Each line from the one holding "Heavy-chain R104G laid" to the last line below must be written out exactly, with no other output.

◆ Data items

§

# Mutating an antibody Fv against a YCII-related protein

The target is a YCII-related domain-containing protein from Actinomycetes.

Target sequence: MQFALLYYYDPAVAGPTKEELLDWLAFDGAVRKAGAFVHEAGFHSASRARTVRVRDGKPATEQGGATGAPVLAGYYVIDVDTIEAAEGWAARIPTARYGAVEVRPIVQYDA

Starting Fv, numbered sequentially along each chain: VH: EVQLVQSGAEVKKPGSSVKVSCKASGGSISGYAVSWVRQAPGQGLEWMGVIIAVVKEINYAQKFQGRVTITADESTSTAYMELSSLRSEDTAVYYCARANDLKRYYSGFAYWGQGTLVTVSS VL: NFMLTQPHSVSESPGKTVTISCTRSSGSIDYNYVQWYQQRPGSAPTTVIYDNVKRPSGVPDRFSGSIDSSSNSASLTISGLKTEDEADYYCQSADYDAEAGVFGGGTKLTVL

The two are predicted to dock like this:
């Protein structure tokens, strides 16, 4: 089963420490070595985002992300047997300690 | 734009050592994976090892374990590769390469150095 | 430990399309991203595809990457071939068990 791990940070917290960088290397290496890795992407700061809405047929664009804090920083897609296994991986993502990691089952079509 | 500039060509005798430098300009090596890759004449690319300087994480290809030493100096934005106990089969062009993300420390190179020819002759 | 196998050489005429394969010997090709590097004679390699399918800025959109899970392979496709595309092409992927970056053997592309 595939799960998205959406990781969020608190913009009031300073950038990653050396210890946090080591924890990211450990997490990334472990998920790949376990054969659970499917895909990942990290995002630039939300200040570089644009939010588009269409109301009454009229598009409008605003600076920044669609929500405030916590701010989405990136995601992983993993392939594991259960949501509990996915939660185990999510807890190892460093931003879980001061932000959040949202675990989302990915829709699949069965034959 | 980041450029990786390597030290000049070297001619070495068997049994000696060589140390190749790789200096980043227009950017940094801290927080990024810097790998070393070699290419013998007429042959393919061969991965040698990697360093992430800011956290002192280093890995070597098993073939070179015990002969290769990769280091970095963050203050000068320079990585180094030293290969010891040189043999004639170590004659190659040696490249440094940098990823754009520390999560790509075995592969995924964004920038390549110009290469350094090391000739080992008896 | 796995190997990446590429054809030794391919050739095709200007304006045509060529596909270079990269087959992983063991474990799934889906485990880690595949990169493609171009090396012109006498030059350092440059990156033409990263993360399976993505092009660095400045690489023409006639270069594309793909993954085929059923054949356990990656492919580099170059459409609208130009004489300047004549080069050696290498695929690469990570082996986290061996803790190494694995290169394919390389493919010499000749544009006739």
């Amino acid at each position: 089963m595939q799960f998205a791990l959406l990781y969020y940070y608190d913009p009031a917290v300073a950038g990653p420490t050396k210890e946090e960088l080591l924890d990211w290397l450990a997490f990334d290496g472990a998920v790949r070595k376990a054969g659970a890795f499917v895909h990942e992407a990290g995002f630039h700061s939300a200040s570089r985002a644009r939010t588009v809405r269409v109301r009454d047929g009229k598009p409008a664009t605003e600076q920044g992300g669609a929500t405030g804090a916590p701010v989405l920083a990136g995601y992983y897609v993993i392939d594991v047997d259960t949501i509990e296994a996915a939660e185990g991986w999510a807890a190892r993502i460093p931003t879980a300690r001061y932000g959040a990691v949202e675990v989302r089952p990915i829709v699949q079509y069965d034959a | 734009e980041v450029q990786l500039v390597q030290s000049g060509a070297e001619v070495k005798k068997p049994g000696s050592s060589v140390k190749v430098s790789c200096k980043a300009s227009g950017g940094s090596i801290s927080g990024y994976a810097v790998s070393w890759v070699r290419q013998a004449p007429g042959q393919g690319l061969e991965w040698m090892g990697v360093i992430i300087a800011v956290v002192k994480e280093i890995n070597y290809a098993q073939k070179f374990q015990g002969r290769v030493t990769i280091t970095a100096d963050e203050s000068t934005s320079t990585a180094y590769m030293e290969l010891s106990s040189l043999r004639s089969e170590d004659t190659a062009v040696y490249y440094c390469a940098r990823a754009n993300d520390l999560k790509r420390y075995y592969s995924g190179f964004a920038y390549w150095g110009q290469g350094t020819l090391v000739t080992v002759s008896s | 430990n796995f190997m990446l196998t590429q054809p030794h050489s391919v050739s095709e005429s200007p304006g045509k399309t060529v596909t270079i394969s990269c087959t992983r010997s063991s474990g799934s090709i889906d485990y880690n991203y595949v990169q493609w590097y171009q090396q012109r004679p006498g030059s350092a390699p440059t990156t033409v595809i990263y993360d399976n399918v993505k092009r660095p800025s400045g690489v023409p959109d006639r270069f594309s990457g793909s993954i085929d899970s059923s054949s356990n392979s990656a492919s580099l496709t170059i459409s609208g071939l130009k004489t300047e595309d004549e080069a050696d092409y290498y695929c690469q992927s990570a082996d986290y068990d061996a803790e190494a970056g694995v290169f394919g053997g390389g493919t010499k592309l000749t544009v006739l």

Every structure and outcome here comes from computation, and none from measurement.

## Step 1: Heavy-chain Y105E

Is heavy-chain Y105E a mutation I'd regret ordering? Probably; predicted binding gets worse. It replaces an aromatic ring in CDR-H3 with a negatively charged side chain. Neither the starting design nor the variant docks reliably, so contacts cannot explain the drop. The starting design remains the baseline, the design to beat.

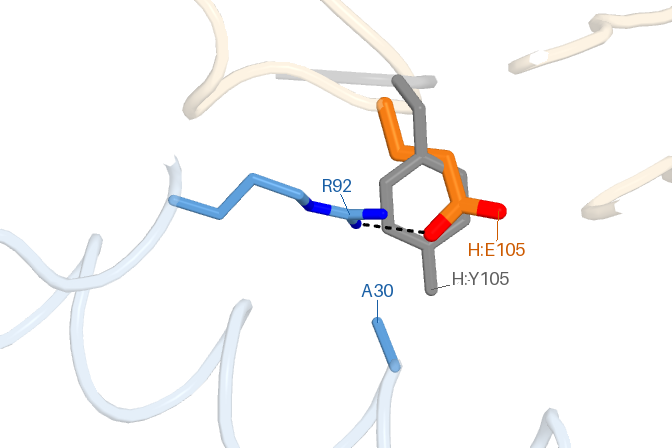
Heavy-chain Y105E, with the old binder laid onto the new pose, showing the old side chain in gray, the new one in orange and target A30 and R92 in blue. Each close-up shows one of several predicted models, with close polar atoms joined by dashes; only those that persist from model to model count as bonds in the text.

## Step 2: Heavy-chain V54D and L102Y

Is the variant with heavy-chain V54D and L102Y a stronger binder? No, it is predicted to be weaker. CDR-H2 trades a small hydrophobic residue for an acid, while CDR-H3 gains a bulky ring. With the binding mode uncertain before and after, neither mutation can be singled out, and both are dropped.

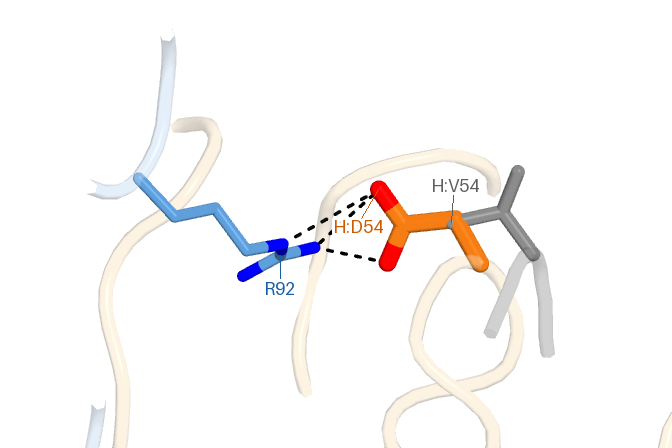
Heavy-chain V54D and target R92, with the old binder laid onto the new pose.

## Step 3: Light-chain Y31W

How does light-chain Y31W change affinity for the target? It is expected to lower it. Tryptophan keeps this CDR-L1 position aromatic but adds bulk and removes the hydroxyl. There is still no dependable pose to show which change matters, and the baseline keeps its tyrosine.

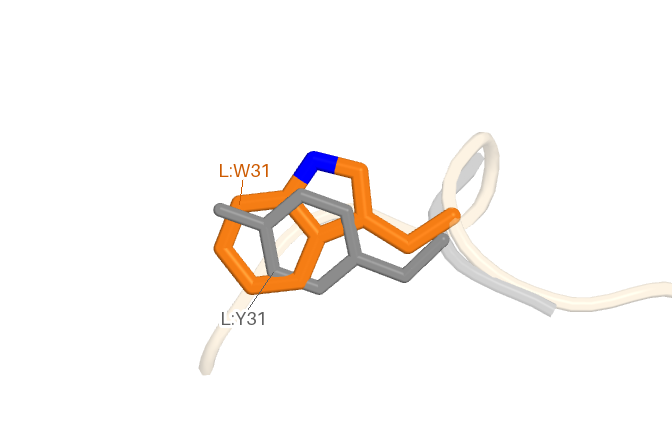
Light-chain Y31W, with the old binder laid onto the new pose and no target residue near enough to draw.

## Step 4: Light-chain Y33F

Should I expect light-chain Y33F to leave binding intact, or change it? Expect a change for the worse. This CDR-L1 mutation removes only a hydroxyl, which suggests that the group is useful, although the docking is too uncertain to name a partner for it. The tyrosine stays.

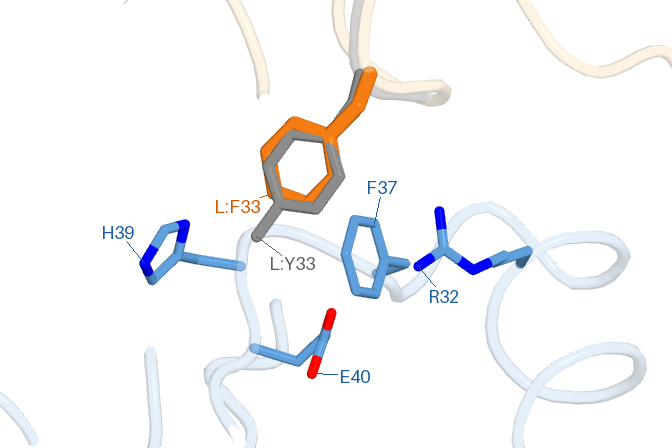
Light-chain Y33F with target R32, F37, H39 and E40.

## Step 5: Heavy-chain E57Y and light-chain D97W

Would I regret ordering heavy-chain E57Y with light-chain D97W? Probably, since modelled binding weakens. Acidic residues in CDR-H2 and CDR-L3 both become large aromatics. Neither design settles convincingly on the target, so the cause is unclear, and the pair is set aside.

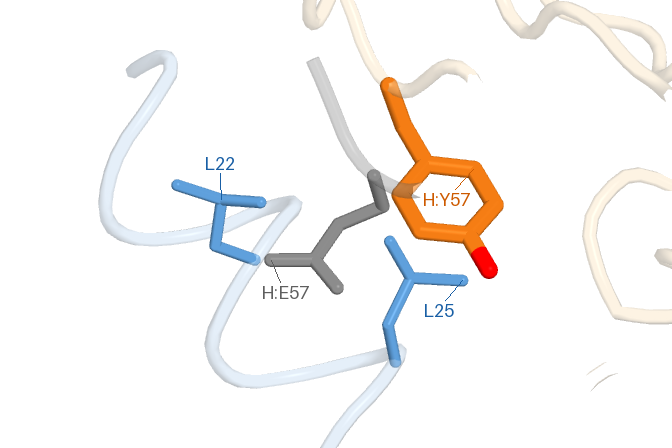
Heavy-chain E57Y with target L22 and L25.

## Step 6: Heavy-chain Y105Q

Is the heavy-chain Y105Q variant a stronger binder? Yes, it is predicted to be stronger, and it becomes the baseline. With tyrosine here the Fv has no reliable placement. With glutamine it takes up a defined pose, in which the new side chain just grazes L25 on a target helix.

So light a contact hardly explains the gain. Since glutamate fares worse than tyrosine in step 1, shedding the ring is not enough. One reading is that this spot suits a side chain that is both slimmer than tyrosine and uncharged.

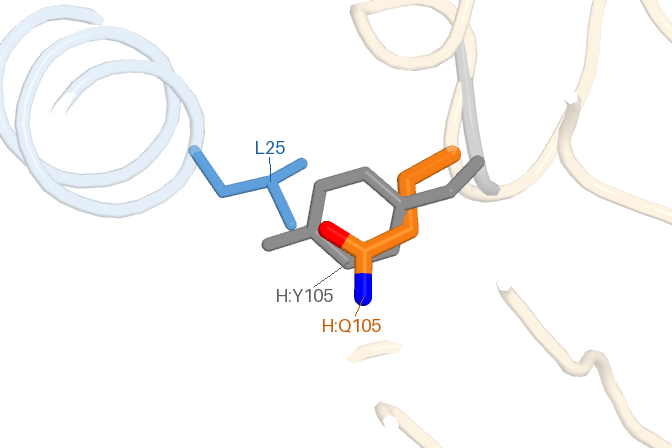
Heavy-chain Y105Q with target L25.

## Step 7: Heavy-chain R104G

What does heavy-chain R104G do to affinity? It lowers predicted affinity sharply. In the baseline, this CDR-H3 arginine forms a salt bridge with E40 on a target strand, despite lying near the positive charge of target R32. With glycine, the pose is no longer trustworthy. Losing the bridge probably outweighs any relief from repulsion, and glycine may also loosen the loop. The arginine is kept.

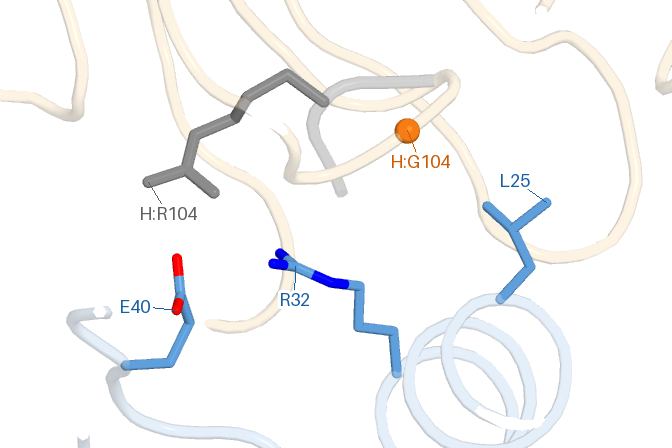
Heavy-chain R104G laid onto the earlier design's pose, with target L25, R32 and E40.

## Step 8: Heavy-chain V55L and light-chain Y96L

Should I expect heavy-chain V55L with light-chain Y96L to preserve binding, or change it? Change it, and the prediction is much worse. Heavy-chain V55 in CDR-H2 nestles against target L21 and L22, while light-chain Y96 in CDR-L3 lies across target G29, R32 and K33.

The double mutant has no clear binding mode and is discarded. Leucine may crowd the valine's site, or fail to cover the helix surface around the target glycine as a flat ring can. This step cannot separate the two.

§

◆ Output for this task
Heavy-chain R104G laid onto the earlier design's pose, with target L25, R32 and E40.

## Step 8: Heavy-chain V55L and light-chain Y96L

Should I expect heavy-chain V55L with light-chain Y96L to preserve binding, or change it? Change it, and the prediction is much worse. Heavy-chain V55 in CDR-H2 nestles against target L21 and L22, while light-chain Y96 in CDR-L3 lies across target G29, R32 and K33.

The double mutant has no clear binding mode and is discarded. Leucine may crowd the valine's site, or fail to cover the helix surface around the target glycine as a flat ring can. This step cannot separate the two.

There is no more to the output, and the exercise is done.